As to the question of whether anything will change, I do think the disparity in lifestyle that quarantine has made more visible may be planting a few seeds of revolution among unlikely groups. Ellen got dragged when she tweeted in April that being quarantined in her expansive, lavish home was akin to “being in jail.” People are going hungry, losing their jobs, losing loved ones, and Ellen—someone they may have looked to for comfort and a moment of joy—is complaining about having to spend too much time on her lanai?

Then again, I don’t know if the allegations against her are explicitly, directly tied to her enough to warrant any kind of public outcry among her fans. It’ll be easy enough for Ellen lovers to say, “Well, how could she have known what was going on?” The “few bad apples” defense. Unless more information comes out, she might have plausible deniability of her knowledge and involvement in the worst allegations of racism, harassment, and groping. The allegations that directly apply to Ellen are mostly just about her being mean. And I wonder if we’re holding her to a higher standard than her peers because she’s made her riches on this nice-gal image. Would people be surprised and angered if it turned out that Kathie Lee Gifford was a jerk? We forgave her for abusing children via child labor in her company. We seem to have forgiven Martha Stewart for rich-lady crimes. Anna Wintour, a notorious elitist who doesn’t suffer people who tell her no, still holds a place of power and reverence. If people had said Matt Lauer was a dick, but not that he’d sexually assaulted people, would he have been ruined? I want to say no. That’s just what people expect from powerful men, and, to a lesser extent, powerful women, who succeed at the highest levels. You don’t get anywhere without sharp elbows!

Thomas: Exactly. That’s what I meant earlier about capitalism rewarding ruthlessness rather than niceness. In any employment situation, moving up the management ladder means that genuine friendships are almost impossible—how can you be absolutely open with each other when one has even a little power over the other? And as you ascend to the highest steps of a very tall ladder, the harder it is to see those on the bottom rungs as anything other than supporting specks. But lesbians should do better!

Cauterucci: “In any employment situation, moving up the management ladder means that genuine friendships are almost impossible.” Wow, June—so much for the bond I thought we had!

Thomas: I’ll be needing your PTD reports by 5, Christina!

Cauterucci: I noticed that Ellen invoked her gay identity as a defense in her apology to her staff: “As someone who was judged and nearly lost everything for just being who I am, I truly understand and have deep compassion for those being looked at differently, or treated unfairly, not equal, or—worse—disregarded.” Is that fair game?

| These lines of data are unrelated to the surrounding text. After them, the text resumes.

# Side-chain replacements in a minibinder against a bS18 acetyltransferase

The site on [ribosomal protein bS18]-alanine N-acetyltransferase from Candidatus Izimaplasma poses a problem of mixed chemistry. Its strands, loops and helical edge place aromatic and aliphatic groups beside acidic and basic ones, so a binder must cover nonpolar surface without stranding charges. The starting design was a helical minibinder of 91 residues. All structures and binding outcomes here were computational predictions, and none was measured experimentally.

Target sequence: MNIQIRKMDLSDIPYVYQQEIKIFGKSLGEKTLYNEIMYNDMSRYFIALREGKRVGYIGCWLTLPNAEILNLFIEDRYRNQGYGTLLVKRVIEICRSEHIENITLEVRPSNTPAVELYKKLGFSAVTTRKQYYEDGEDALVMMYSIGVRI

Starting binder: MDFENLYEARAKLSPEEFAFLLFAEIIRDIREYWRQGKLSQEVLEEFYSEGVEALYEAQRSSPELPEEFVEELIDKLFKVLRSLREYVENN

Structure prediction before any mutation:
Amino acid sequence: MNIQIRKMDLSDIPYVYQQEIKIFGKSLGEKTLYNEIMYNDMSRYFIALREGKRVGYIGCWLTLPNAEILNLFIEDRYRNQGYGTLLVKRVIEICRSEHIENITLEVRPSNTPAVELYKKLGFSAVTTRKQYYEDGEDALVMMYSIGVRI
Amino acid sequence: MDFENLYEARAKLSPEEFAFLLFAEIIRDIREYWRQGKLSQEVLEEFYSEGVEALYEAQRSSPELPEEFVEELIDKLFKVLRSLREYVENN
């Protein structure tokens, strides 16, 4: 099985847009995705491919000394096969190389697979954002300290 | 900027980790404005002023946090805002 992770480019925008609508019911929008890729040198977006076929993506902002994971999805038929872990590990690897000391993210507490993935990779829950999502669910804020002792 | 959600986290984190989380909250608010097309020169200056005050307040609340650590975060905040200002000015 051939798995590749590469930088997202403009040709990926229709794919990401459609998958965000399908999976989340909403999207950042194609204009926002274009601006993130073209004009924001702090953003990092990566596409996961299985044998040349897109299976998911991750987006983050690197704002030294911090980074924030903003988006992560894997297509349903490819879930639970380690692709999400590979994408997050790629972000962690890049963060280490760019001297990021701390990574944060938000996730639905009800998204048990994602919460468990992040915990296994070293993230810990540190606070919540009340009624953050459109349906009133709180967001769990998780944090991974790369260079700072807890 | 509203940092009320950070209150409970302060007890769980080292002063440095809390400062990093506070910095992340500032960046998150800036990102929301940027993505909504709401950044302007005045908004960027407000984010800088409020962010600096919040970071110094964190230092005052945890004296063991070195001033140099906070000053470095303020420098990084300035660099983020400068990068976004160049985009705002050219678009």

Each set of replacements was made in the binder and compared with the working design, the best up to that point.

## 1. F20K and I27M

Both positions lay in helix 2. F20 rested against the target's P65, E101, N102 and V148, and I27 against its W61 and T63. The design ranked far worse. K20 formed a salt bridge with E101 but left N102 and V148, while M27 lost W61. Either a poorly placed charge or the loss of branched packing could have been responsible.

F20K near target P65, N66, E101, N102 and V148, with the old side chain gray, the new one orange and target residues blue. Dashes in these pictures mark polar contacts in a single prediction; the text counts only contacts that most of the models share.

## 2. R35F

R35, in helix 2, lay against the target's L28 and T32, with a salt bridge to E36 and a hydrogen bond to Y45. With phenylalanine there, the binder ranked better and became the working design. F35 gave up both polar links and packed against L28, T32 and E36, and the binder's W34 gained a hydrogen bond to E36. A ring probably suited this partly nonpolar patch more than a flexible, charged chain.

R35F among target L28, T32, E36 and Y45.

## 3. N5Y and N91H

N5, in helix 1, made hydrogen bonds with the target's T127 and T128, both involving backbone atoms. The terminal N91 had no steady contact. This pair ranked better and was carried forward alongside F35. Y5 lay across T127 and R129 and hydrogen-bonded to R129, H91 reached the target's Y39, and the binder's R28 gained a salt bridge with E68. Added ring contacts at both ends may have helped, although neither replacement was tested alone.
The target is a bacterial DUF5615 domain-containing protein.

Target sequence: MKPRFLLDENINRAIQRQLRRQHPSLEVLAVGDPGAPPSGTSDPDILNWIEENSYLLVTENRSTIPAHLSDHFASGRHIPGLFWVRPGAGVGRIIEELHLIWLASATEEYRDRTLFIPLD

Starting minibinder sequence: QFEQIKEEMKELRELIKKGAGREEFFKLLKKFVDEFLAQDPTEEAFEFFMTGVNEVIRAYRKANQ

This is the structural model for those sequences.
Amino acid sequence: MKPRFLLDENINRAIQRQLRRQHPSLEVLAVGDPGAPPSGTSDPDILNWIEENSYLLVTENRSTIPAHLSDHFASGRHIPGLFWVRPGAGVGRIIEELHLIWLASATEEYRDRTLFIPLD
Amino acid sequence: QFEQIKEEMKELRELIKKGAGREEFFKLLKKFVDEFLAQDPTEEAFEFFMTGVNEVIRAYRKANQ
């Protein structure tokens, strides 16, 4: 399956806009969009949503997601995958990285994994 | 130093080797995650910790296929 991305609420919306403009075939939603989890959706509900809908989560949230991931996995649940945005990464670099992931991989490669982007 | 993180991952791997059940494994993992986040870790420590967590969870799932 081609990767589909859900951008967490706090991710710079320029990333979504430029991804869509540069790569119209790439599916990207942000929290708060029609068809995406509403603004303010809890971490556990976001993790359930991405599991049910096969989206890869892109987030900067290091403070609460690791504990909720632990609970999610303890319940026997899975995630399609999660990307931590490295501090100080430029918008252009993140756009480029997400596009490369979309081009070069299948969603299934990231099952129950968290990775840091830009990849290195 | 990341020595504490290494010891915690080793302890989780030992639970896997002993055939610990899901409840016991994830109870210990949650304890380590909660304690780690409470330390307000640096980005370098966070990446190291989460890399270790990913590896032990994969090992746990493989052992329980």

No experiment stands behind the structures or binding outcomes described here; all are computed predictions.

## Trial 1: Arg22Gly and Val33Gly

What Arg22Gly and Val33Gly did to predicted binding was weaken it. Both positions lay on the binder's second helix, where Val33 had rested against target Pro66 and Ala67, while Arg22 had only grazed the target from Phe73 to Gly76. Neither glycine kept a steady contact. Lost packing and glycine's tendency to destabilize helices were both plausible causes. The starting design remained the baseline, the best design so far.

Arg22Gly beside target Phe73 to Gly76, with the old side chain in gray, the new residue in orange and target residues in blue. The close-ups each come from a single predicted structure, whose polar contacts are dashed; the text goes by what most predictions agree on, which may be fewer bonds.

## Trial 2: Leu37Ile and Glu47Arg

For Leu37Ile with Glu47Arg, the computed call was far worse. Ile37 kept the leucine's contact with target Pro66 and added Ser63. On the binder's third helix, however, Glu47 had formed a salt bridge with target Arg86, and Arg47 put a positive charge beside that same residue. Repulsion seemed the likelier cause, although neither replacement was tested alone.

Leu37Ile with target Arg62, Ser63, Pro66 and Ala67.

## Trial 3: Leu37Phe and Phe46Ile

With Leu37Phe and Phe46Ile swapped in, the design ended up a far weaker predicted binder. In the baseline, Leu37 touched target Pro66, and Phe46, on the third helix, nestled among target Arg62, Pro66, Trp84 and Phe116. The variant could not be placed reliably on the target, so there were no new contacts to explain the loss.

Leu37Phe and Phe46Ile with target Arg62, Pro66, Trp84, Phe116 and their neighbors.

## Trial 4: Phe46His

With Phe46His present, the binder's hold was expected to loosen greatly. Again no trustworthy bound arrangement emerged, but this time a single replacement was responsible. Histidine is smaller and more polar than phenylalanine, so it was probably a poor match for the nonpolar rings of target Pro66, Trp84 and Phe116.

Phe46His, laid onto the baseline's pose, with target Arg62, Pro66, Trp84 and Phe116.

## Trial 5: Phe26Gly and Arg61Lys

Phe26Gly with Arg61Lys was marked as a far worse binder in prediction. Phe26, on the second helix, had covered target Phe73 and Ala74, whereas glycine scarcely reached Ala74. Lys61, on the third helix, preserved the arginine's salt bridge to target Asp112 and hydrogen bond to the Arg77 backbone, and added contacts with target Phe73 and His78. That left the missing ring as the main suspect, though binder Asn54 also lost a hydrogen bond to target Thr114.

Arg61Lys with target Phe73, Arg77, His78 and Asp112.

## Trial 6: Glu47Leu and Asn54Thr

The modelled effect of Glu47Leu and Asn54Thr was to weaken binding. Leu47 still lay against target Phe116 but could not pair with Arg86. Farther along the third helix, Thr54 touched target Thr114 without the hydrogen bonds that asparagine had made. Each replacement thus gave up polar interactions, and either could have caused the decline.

Thomas: I don’t know if it’s fair, but I’m confident it’s a sincere response on her part. It’s easy for us to look at her now—a gazillionaire who moves in the most elite circles and enjoys trappings of privilege so restricted that I don’t even know what they are—and not recall that she had to overcome multiple prejudices to get there, and I’m sure work hard and make sacrifices along the way. But that statement also rings hollow in the face of so many credible reports of her treating people unfairly, disregarding their humanity even. She doesn’t get a pass because she had to overcome homophobia.